PROVIDED ENTRIES -
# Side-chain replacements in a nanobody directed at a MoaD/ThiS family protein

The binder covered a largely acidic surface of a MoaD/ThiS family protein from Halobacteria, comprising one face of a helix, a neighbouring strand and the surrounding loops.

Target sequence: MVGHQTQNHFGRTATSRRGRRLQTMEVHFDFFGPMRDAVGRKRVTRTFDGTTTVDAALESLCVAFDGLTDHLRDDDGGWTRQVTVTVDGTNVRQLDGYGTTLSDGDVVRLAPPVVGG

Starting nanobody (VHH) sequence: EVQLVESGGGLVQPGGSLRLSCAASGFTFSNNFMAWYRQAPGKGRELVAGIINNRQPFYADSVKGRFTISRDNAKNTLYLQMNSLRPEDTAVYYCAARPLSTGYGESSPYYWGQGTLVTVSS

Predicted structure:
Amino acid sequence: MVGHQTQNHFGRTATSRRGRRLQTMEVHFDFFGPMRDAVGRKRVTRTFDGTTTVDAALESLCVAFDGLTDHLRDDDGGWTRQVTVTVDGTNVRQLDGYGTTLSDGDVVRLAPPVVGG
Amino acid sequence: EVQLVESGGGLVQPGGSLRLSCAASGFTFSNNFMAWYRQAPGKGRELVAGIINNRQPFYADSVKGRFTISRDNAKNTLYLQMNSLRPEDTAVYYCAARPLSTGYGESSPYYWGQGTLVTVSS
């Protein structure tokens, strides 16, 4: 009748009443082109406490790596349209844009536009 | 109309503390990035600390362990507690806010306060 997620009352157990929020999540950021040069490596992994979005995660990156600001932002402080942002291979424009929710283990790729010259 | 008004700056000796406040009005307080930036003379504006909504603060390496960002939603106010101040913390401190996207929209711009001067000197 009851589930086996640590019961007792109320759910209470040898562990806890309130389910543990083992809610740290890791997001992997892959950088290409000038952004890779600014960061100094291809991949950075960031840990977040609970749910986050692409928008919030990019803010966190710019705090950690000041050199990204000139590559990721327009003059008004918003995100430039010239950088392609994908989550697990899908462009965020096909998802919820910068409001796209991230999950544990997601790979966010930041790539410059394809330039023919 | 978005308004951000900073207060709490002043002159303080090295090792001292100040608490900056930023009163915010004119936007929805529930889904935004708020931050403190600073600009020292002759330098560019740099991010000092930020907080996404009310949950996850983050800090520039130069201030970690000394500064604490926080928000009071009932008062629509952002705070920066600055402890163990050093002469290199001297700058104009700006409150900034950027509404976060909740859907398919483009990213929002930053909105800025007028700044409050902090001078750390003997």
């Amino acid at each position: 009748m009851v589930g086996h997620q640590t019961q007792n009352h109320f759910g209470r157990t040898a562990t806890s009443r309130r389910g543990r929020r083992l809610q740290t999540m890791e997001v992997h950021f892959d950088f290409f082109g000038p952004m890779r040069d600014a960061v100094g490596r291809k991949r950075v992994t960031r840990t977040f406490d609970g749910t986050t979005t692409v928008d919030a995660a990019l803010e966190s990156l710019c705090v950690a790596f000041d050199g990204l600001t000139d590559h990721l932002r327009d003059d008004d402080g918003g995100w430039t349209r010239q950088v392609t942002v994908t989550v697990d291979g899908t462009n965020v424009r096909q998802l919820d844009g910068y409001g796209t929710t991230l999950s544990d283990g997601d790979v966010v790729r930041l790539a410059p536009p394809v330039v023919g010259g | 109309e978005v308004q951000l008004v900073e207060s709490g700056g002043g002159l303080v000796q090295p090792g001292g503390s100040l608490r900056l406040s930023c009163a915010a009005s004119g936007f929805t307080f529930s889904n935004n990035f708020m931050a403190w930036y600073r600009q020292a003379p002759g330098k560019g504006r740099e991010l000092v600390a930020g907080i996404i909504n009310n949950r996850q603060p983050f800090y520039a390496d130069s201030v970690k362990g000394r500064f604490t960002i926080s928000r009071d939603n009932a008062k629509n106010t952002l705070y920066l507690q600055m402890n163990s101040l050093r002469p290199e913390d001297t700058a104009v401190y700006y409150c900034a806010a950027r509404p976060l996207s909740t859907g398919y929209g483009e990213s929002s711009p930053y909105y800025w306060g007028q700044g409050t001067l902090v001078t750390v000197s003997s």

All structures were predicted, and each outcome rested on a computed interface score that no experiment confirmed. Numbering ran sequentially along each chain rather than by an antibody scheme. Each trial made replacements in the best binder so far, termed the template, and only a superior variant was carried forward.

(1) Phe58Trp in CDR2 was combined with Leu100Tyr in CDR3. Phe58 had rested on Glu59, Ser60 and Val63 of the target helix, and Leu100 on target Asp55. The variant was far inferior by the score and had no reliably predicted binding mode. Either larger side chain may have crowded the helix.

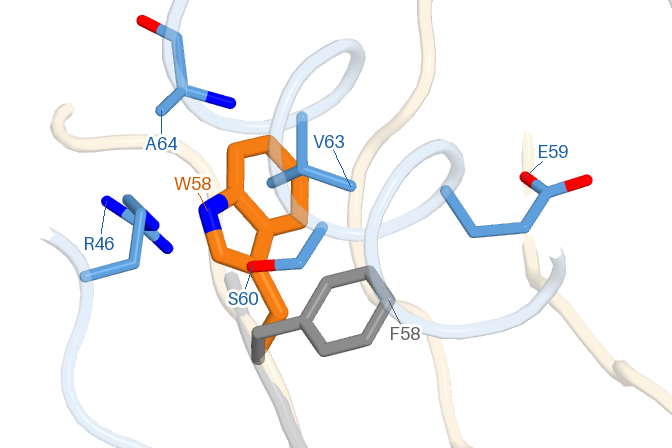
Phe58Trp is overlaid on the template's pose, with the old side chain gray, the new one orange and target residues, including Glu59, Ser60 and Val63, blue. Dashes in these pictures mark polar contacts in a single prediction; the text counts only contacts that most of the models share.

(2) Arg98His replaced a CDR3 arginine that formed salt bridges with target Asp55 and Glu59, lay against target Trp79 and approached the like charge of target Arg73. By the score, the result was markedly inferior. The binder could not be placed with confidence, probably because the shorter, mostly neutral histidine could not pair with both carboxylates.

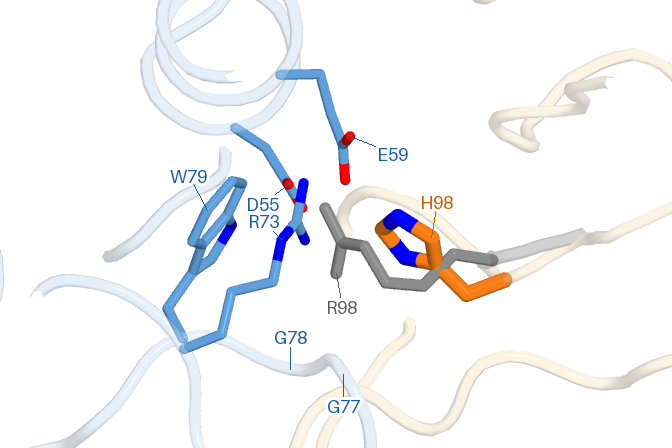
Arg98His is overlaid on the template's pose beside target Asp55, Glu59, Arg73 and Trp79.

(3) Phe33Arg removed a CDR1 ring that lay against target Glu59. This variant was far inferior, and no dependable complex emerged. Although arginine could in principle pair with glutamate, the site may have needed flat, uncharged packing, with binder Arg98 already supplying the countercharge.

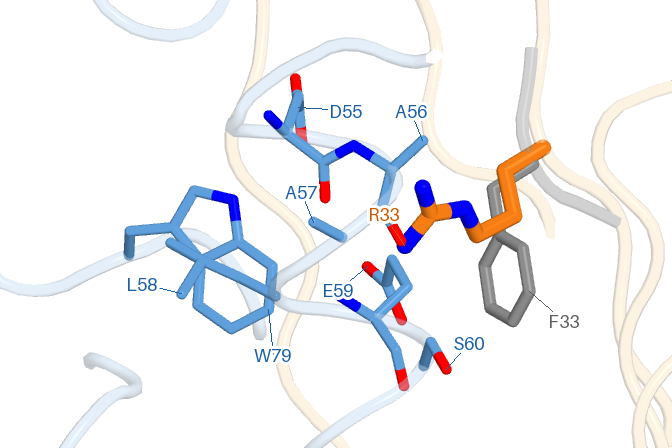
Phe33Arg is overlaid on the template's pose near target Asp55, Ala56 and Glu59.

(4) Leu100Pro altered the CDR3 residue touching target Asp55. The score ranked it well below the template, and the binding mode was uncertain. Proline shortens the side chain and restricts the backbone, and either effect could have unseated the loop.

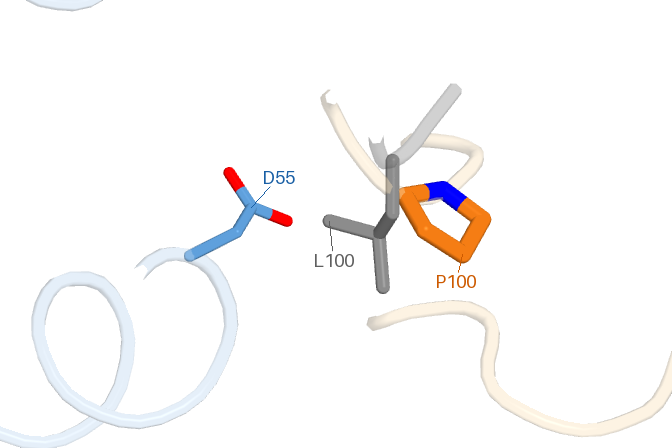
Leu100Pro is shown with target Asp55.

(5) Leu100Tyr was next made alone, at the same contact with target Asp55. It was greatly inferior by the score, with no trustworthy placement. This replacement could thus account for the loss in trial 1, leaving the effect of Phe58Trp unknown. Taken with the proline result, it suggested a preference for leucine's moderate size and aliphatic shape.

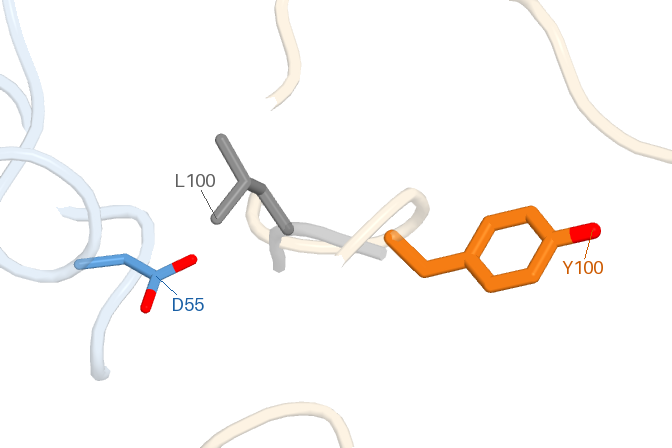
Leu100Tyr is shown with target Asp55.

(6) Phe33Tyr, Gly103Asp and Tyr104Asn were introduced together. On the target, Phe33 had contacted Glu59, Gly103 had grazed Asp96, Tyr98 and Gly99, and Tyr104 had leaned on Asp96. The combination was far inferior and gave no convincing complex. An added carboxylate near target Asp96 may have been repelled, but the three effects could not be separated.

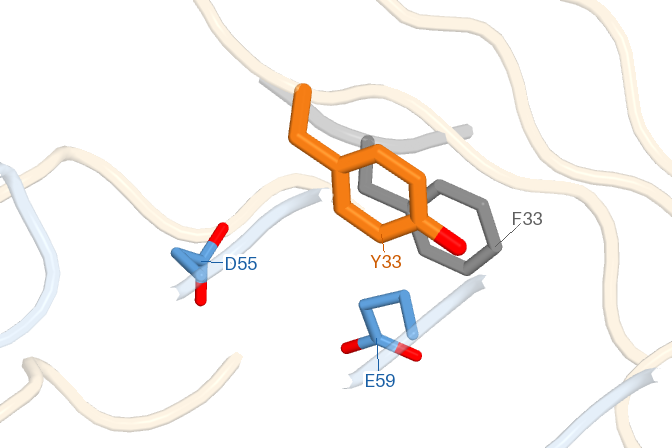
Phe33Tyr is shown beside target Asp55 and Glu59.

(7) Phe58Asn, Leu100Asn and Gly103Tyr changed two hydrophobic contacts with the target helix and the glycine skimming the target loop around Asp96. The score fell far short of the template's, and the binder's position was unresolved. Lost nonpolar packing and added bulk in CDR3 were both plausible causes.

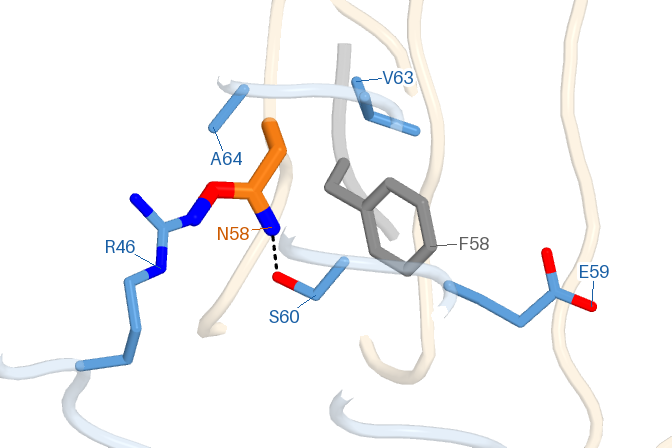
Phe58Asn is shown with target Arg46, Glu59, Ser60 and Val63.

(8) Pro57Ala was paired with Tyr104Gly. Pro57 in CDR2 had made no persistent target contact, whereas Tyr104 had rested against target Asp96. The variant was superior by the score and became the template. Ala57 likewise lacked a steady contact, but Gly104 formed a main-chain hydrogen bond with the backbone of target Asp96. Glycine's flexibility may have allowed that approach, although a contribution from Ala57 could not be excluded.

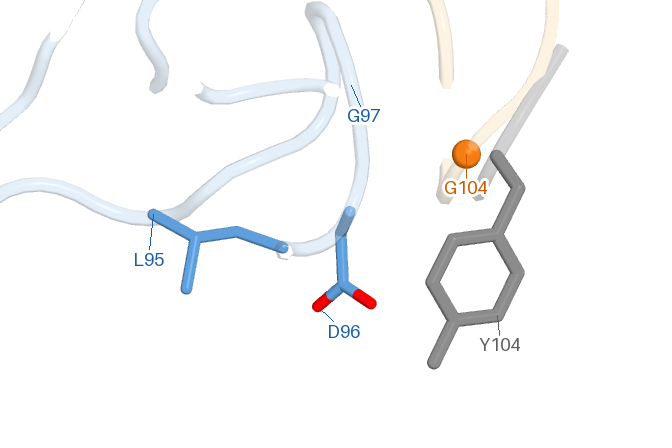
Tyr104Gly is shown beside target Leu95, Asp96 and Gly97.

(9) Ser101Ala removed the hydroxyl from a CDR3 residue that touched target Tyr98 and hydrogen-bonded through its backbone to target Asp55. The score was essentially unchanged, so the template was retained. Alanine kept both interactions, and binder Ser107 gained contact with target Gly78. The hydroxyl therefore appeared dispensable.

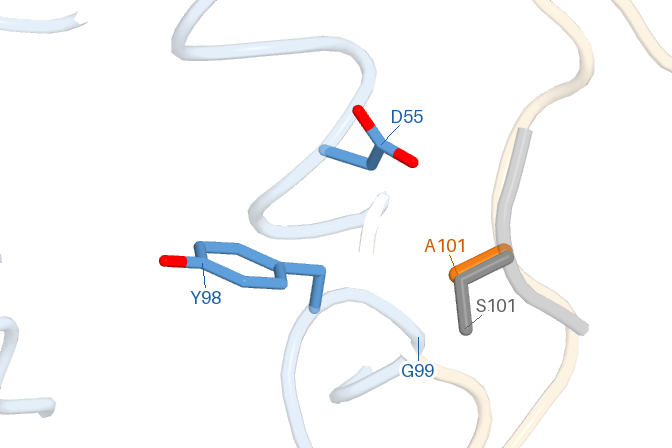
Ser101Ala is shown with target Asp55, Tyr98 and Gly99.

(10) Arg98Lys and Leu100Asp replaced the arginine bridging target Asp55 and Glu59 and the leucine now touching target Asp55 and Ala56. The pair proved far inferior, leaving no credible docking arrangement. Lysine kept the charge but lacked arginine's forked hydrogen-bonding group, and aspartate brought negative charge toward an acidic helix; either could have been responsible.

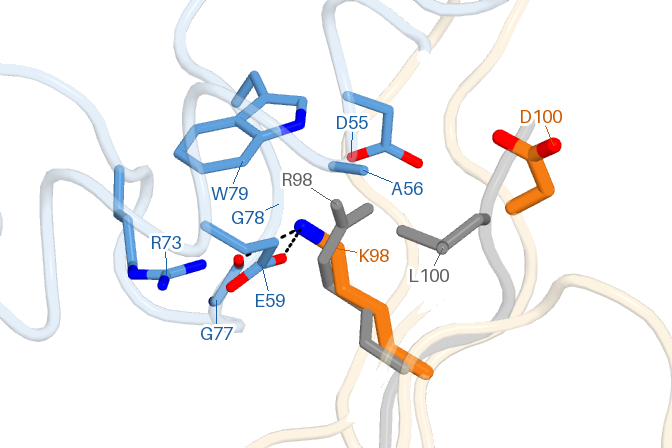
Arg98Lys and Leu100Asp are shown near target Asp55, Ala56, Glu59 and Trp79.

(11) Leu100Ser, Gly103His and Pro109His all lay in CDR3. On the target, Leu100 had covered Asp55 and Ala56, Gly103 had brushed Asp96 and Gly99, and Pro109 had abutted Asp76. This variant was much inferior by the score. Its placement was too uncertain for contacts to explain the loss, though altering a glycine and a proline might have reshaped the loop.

TRY IT - Respond with the exact lines above running from the one containing "Tyr104Gly is shown" to the one containing "Ser101Ala is shown", both ends kept and no pictures included.

ANSWER TO THIS EXERCISE -
Tyr104Gly is shown beside target Leu95, Asp96 and Gly97.

(9) Ser101Ala removed the hydroxyl from a CDR3 residue that touched target Tyr98 and hydrogen-bonded through its backbone to target Asp55. The score was essentially unchanged, so the template was retained. Alanine kept both interactions, and binder Ser107 gained contact with target Gly78. The hydroxyl therefore appeared dispensable.

Ser101Ala is shown with target Asp55, Tyr98 and Gly99.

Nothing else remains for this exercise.